** Exercise data follows **

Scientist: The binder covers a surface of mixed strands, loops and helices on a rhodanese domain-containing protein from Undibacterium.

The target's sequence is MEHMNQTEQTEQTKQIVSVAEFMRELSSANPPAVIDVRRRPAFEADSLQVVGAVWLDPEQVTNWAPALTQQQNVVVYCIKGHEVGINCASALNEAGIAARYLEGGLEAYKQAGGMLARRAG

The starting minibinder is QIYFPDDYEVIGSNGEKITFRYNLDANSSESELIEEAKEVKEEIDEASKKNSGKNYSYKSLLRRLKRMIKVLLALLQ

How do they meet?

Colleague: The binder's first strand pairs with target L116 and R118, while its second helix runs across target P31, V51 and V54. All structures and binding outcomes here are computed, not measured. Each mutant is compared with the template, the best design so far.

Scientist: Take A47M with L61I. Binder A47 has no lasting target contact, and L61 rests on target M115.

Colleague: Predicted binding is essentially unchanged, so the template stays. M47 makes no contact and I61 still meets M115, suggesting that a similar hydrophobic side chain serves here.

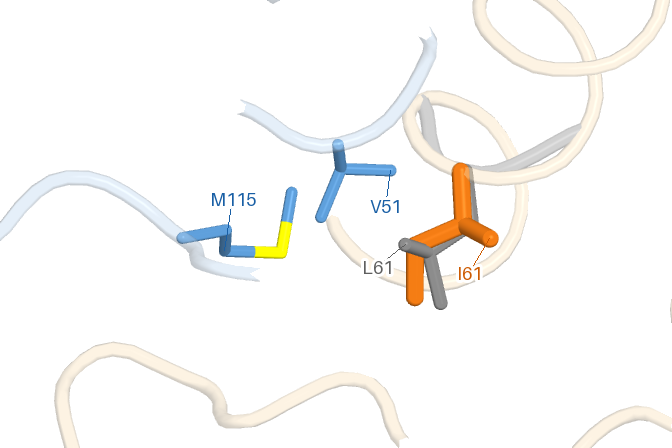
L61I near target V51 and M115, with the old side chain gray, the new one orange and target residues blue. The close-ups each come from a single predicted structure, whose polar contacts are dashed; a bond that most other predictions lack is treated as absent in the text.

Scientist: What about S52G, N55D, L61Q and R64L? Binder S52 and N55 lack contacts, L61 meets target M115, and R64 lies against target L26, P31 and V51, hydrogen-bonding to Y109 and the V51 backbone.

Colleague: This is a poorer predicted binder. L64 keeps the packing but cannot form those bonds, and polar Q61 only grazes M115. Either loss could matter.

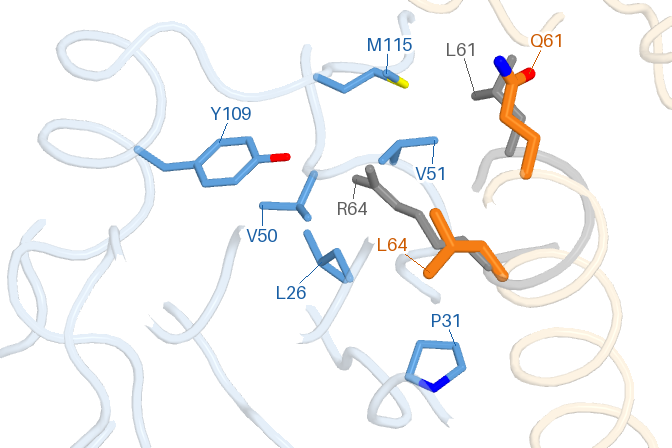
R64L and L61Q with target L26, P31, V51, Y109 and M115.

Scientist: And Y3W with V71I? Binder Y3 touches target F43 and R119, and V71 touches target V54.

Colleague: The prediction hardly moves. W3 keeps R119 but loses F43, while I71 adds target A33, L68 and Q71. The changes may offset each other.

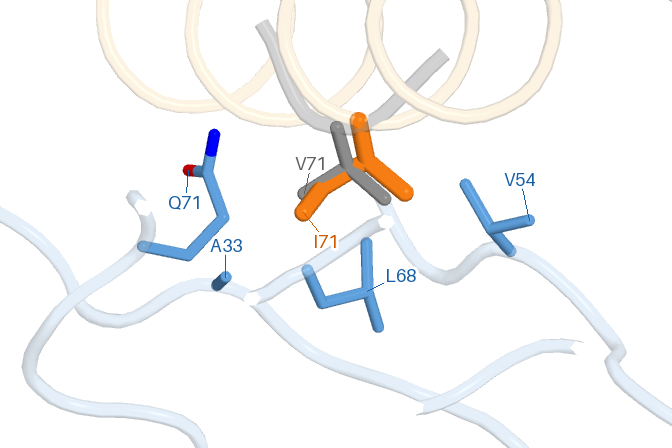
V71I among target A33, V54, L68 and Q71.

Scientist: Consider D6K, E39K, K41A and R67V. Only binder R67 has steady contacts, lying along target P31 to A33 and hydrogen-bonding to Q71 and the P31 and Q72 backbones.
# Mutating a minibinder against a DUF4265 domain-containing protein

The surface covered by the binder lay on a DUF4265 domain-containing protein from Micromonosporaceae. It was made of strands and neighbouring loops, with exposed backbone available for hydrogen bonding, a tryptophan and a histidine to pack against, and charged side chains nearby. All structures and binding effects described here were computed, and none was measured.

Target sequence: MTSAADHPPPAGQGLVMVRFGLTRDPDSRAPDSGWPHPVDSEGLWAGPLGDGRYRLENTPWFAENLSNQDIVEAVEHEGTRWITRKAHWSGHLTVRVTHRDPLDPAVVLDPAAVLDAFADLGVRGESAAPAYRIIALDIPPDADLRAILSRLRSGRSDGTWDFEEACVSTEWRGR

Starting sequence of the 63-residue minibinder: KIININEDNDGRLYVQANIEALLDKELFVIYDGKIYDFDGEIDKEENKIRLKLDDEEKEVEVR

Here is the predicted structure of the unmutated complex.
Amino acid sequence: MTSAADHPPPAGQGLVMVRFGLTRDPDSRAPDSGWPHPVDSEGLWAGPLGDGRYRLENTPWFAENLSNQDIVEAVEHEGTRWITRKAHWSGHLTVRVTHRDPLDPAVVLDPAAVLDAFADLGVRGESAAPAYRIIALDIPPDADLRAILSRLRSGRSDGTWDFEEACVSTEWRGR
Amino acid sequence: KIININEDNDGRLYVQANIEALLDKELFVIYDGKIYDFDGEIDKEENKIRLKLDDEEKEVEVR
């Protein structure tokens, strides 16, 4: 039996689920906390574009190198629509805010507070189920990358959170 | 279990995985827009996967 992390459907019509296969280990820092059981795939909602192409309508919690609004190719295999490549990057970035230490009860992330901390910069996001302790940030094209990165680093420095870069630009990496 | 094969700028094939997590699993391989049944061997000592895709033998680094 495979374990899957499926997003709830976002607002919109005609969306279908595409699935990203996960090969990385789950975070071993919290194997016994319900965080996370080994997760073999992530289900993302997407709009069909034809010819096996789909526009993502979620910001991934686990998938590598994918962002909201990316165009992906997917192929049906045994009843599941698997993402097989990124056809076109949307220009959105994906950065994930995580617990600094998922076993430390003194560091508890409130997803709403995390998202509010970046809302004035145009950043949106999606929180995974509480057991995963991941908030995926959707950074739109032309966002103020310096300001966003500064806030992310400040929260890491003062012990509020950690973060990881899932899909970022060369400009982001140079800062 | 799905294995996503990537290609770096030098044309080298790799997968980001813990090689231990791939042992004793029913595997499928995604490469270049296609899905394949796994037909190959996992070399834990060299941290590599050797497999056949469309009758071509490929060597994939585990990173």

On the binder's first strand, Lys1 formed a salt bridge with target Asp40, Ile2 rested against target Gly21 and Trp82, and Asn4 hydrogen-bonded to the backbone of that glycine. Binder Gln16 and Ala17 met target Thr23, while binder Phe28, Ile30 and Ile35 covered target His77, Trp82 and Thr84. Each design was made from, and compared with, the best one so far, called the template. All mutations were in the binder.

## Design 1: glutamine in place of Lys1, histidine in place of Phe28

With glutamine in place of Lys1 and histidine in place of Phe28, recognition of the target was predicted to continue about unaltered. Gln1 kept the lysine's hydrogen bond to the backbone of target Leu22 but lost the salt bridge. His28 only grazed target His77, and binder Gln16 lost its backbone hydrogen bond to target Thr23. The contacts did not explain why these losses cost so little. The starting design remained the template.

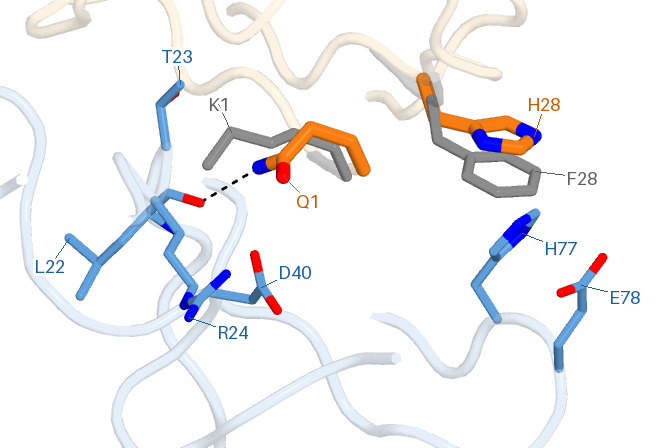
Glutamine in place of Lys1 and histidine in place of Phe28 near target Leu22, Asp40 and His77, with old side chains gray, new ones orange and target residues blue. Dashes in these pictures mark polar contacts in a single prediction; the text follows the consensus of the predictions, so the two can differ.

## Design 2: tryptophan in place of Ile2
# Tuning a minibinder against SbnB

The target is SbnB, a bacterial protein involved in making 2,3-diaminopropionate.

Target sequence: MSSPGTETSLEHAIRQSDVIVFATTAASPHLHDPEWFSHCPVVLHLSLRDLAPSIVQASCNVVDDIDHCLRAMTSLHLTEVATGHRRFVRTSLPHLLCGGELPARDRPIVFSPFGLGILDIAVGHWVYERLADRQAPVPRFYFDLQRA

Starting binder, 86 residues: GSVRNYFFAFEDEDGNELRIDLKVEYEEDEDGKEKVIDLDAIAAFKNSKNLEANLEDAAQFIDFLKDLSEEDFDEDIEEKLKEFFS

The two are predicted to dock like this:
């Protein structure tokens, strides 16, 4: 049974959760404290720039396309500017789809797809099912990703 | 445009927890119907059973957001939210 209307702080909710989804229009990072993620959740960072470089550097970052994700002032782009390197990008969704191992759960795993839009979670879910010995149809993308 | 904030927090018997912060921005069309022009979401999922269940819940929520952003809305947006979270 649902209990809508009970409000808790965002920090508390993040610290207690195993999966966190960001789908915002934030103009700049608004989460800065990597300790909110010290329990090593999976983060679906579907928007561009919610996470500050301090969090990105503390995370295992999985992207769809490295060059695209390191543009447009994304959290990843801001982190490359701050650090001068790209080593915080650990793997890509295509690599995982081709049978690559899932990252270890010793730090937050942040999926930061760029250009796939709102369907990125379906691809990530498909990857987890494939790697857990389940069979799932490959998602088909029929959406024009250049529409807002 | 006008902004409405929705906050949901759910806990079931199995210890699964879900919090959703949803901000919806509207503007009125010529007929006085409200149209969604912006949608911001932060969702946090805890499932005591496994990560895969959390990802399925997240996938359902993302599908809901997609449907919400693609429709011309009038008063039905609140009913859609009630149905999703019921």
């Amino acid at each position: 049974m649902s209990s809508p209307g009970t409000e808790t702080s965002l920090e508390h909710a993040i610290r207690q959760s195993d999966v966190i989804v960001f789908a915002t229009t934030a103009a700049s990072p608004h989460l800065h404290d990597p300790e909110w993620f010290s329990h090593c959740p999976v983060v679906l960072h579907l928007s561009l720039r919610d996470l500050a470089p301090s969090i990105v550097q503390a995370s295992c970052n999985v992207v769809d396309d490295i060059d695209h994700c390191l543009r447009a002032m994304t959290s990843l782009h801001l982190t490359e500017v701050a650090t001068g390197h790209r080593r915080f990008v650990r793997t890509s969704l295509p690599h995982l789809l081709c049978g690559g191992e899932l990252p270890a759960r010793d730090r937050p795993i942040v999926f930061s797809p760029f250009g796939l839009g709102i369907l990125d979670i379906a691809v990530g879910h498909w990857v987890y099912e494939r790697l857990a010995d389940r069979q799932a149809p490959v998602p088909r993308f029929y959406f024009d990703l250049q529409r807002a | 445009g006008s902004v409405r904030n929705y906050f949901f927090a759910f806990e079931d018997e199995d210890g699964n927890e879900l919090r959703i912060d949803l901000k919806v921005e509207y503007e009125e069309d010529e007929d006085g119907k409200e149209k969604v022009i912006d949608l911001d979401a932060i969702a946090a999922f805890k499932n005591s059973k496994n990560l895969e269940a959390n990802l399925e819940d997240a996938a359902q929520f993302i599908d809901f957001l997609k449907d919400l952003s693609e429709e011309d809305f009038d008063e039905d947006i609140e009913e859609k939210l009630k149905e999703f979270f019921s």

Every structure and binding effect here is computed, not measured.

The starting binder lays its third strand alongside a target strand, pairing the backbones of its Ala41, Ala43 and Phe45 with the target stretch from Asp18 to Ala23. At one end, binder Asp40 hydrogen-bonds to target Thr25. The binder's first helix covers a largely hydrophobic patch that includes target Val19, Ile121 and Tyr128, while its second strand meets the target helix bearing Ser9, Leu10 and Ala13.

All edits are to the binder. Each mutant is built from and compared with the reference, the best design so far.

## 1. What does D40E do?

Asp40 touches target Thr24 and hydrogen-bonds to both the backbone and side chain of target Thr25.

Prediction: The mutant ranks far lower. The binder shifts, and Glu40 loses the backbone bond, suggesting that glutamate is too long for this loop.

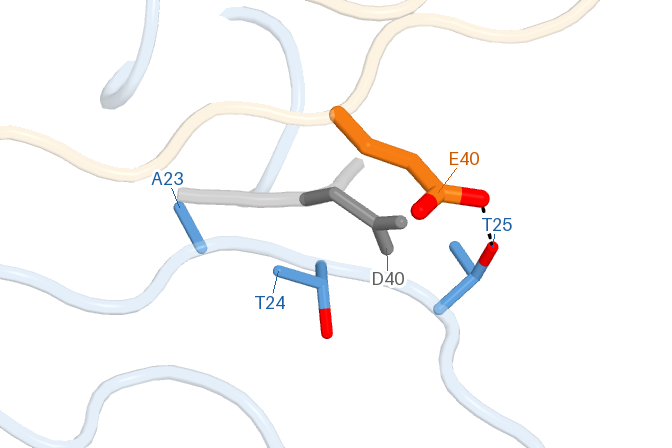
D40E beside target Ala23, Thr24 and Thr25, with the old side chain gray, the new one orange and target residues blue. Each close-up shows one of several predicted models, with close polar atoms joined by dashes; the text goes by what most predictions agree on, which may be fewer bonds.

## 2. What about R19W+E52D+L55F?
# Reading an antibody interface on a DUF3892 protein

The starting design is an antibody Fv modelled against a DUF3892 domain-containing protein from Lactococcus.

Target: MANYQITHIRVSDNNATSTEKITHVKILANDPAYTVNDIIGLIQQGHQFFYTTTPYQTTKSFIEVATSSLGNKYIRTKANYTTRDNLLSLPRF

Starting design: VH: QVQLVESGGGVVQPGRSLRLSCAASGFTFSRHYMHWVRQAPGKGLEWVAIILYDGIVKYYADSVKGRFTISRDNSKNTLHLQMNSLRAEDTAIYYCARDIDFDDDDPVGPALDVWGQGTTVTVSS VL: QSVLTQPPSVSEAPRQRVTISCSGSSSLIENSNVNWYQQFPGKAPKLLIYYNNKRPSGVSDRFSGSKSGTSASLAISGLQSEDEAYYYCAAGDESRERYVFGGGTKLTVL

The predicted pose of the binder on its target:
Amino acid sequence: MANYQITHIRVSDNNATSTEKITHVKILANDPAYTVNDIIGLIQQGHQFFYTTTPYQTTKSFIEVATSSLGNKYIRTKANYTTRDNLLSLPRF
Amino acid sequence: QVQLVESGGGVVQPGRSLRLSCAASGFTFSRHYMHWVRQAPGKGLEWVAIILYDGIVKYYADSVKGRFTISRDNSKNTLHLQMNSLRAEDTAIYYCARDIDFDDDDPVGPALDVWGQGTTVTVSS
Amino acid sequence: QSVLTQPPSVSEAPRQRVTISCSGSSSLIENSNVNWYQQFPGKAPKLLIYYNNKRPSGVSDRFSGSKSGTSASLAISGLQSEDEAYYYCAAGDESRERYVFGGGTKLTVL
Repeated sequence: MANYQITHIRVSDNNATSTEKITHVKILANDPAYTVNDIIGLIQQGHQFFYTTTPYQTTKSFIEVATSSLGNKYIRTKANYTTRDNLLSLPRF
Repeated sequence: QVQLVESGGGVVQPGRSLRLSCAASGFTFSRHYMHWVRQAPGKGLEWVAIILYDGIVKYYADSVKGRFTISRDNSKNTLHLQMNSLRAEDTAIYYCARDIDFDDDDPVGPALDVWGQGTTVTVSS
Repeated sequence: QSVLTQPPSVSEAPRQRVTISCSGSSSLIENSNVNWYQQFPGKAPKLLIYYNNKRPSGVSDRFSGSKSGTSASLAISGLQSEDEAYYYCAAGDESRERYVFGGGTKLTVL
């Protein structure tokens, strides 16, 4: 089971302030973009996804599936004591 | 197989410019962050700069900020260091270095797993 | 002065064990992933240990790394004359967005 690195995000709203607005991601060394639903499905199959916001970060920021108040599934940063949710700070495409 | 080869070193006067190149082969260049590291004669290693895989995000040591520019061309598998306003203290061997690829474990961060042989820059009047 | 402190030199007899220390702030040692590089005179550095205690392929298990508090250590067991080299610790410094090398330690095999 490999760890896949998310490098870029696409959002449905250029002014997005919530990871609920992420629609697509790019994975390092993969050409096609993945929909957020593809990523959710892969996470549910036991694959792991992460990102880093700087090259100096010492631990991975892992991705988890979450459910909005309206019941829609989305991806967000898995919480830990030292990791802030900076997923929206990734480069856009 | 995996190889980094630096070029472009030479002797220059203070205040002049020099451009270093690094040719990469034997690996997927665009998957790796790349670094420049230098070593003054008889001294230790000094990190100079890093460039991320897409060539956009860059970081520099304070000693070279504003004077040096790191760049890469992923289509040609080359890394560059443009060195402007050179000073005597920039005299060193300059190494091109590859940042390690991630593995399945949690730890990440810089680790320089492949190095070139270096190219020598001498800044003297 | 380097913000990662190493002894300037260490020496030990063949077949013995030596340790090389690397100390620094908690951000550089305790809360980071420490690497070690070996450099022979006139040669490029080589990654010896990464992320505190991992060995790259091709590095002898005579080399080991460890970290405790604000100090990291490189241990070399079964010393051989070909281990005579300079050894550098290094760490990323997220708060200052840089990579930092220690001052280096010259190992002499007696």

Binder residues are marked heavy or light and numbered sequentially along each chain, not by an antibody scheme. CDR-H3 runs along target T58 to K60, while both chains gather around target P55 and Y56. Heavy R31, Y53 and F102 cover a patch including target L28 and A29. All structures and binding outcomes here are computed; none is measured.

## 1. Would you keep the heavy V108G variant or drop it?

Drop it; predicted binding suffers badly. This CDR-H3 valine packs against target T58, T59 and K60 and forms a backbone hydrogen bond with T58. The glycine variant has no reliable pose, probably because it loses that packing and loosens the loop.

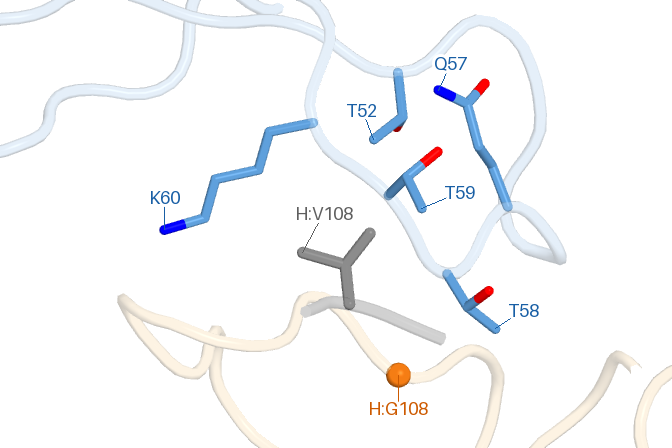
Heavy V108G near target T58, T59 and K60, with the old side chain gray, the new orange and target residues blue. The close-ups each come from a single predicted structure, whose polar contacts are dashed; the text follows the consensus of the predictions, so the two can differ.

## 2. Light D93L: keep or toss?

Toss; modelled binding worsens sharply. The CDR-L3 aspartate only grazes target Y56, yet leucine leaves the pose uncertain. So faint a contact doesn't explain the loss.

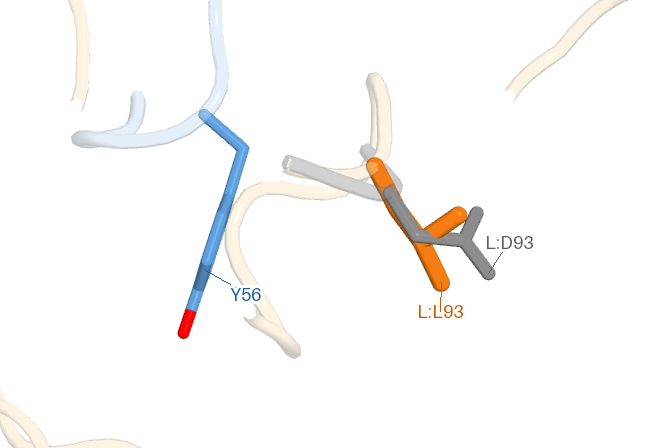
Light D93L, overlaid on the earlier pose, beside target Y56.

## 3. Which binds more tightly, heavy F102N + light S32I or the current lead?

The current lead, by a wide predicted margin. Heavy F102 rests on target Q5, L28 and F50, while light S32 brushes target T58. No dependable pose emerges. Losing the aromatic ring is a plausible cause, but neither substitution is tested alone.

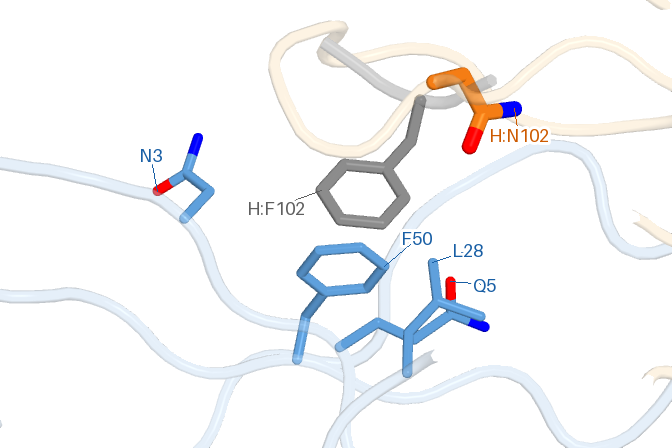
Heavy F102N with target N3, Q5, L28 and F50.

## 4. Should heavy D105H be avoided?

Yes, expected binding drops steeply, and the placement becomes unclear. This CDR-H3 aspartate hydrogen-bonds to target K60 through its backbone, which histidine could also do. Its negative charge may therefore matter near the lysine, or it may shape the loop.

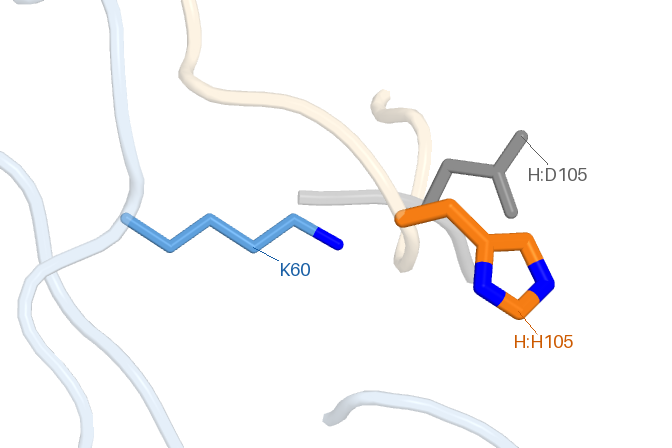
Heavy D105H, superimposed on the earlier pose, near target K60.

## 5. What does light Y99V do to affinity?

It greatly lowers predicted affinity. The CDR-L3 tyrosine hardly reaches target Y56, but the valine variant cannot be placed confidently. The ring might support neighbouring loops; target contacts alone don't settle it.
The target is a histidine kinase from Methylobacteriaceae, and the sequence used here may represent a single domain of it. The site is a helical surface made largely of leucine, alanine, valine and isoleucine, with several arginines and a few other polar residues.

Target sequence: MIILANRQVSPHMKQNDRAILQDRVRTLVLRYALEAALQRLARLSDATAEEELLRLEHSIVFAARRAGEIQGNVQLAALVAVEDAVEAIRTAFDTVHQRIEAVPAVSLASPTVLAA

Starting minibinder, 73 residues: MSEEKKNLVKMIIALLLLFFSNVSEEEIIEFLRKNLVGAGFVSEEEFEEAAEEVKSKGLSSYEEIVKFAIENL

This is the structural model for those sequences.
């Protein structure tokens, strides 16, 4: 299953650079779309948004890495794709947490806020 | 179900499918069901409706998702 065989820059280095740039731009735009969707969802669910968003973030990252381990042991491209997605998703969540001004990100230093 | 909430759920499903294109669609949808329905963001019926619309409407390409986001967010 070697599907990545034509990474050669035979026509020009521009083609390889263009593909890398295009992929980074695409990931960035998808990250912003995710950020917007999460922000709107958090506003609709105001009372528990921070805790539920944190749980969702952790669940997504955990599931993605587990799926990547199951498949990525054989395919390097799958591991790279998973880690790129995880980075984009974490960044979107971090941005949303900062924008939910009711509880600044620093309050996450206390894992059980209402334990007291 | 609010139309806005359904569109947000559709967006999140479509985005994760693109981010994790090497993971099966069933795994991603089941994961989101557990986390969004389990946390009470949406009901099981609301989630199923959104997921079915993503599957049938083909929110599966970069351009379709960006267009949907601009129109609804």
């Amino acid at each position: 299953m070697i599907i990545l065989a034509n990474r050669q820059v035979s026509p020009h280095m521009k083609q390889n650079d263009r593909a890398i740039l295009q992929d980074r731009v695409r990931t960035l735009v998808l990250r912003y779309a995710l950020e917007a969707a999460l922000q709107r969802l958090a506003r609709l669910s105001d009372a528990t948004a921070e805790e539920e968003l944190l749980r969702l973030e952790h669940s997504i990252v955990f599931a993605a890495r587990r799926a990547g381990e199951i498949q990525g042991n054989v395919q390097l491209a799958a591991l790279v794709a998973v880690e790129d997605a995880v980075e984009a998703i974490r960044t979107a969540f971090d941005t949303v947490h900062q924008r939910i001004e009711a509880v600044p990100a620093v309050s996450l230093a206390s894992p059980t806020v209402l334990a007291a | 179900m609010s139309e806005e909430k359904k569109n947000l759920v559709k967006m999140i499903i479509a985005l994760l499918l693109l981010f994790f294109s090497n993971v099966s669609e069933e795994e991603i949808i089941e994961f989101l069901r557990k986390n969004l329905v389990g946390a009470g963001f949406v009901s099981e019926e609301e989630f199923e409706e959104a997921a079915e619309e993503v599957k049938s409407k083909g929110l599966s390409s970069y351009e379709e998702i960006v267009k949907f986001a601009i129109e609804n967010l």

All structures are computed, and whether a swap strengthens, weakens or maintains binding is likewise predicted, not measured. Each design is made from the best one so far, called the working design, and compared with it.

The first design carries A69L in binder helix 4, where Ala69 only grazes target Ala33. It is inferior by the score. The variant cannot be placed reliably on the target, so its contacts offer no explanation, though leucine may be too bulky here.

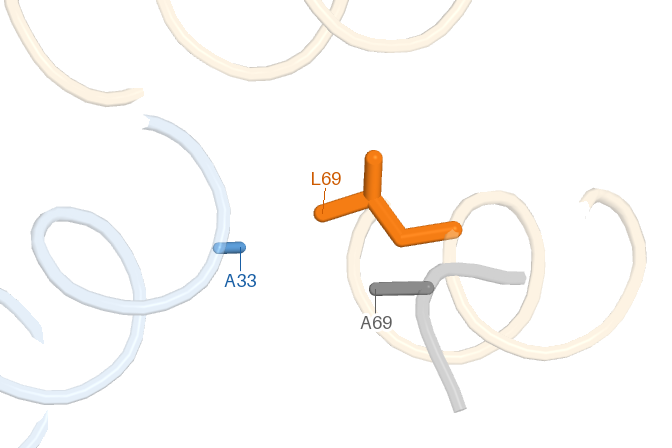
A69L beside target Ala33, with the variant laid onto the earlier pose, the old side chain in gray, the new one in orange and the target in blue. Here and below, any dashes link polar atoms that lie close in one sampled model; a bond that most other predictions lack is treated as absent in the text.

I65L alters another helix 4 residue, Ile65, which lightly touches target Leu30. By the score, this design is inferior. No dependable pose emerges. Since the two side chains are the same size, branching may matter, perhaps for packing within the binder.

** End of Exercise data **

> Assignment:
Filter the listing above for the string "domain" and copy every matching line.

> Solution below:
Scientist: The binder covers a surface of mixed strands, loops and helices on a rhodanese domain-containing protein from Undibacterium.
# Mutating a minibinder against a DUF4265 domain-containing protein
The surface covered by the binder lay on a DUF4265 domain-containing protein from Micromonosporaceae. It was made of strands and neighbouring loops, with exposed backbone available for hydrogen bonding, a tryptophan and a histidine to pack against, and charged side chains nearby. All structures and binding effects described here were computed, and none was measured.
The starting design is an antibody Fv modelled against a DUF3892 domain-containing protein from Lactococcus.
The target is a histidine kinase from Methylobacteriaceae, and the sequence used here may represent a single domain of it. The site is a helical surface made largely of leucine, alanine, valine and isoleucine, with several arginines and a few other polar residues.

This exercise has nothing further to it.